- Source records:
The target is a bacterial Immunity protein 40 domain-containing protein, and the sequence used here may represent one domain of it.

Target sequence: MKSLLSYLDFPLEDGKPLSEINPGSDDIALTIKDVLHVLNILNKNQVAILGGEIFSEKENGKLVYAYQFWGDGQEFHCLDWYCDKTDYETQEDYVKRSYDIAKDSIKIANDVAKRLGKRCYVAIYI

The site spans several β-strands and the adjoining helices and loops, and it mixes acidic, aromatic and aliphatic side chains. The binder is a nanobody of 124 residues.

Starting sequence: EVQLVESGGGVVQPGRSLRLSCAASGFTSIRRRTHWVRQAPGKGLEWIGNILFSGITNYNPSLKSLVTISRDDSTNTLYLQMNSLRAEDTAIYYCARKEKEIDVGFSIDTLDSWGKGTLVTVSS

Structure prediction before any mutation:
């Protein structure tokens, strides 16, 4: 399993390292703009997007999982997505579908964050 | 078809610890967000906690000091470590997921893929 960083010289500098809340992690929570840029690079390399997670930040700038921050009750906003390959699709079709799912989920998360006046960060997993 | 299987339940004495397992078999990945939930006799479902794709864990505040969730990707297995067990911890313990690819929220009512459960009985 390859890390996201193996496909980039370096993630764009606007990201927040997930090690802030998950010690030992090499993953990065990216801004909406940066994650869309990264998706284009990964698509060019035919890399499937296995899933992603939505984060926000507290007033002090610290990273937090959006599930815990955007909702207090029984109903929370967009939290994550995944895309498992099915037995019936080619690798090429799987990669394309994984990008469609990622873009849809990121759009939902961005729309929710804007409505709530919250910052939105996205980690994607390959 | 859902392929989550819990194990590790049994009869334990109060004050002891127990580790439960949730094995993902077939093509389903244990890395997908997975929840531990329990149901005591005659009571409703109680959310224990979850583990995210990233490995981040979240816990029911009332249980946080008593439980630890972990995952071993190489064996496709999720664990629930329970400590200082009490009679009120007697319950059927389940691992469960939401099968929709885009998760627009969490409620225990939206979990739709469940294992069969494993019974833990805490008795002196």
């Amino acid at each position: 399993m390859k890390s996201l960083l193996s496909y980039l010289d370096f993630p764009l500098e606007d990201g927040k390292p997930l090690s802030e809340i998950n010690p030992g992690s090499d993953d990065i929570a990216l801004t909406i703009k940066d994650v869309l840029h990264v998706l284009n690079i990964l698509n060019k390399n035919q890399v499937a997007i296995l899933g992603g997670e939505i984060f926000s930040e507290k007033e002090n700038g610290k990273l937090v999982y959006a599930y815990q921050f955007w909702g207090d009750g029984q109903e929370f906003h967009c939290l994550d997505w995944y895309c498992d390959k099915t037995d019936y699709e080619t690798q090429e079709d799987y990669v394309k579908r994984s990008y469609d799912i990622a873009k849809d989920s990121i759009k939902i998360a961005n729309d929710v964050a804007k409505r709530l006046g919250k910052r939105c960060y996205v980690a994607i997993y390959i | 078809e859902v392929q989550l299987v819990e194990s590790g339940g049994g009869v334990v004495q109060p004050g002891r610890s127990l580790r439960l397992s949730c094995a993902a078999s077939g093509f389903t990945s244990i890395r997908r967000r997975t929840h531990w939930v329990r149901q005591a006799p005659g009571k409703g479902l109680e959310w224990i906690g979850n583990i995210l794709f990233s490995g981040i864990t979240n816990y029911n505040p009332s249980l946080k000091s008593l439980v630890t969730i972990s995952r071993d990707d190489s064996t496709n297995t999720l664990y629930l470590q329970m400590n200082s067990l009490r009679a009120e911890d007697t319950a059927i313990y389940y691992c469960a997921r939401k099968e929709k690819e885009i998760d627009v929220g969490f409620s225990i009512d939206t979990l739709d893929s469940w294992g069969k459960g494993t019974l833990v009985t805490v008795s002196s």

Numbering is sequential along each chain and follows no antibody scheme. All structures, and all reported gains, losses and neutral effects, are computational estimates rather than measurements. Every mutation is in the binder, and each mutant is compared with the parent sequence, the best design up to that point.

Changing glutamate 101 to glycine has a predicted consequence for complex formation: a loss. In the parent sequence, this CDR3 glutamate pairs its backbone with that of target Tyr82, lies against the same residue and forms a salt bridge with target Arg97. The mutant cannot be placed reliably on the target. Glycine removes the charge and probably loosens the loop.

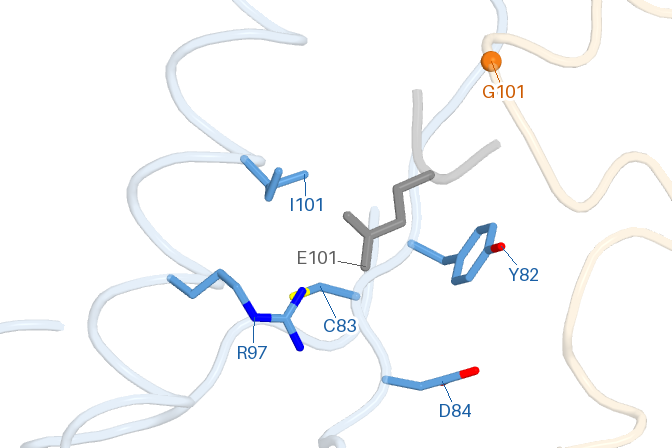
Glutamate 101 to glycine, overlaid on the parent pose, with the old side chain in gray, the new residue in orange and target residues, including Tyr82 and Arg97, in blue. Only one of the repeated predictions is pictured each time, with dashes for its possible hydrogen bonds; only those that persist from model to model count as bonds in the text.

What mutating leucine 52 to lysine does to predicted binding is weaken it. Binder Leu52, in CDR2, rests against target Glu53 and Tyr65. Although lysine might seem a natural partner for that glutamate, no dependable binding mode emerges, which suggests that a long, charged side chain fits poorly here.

- Exercise prompt: What is needed is a verbatim copy of every line in the records above from the one containing "The site spans" down to the one containing "structure tokens, strides", both included, and nothing more.

- Response:
The site spans several β-strands and the adjoining helices and loops, and it mixes acidic, aromatic and aliphatic side chains. The binder is a nanobody of 124 residues.

Starting sequence: EVQLVESGGGVVQPGRSLRLSCAASGFTSIRRRTHWVRQAPGKGLEWIGNILFSGITNYNPSLKSLVTISRDDSTNTLYLQMNSLRAEDTAIYYCARKEKEIDVGFSIDTLDSWGKGTLVTVSS

Structure prediction before any mutation:
């Protein structure tokens, strides 16, 4: 399993390292703009997007999982997505579908964050 | 078809610890967000906690000091470590997921893929 960083010289500098809340992690929570840029690079390399997670930040700038921050009750906003390959699709079709799912989920998360006046960060997993 | 299987339940004495397992078999990945939930006799479902794709864990505040969730990707297995067990911890313990690819929220009512459960009985 390859890390996201193996496909980039370096993630764009606007990201927040997930090690802030998950010690030992090499993953990065990216801004909406940066994650869309990264998706284009990964698509060019035919890399499937296995899933992603939505984060926000507290007033002090610290990273937090959006599930815990955007909702207090029984109903929370967009939290994550995944895309498992099915037995019936080619690798090429799987990669394309994984990008469609990622873009849809990121759009939902961005729309929710804007409505709530919250910052939105996205980690994607390959 | 859902392929989550819990194990590790049994009869334990109060004050002891127990580790439960949730094995993902077939093509389903244990890395997908997975929840531990329990149901005591005659009571409703109680959310224990979850583990995210990233490995981040979240816990029911009332249980946080008593439980630890972990995952071993190489064996496709999720664990629930329970400590200082009490009679009120007697319950059927389940691992469960939401099968929709885009998760627009969490409620225990939206979990739709469940294992069969494993019974833990805490008795002196």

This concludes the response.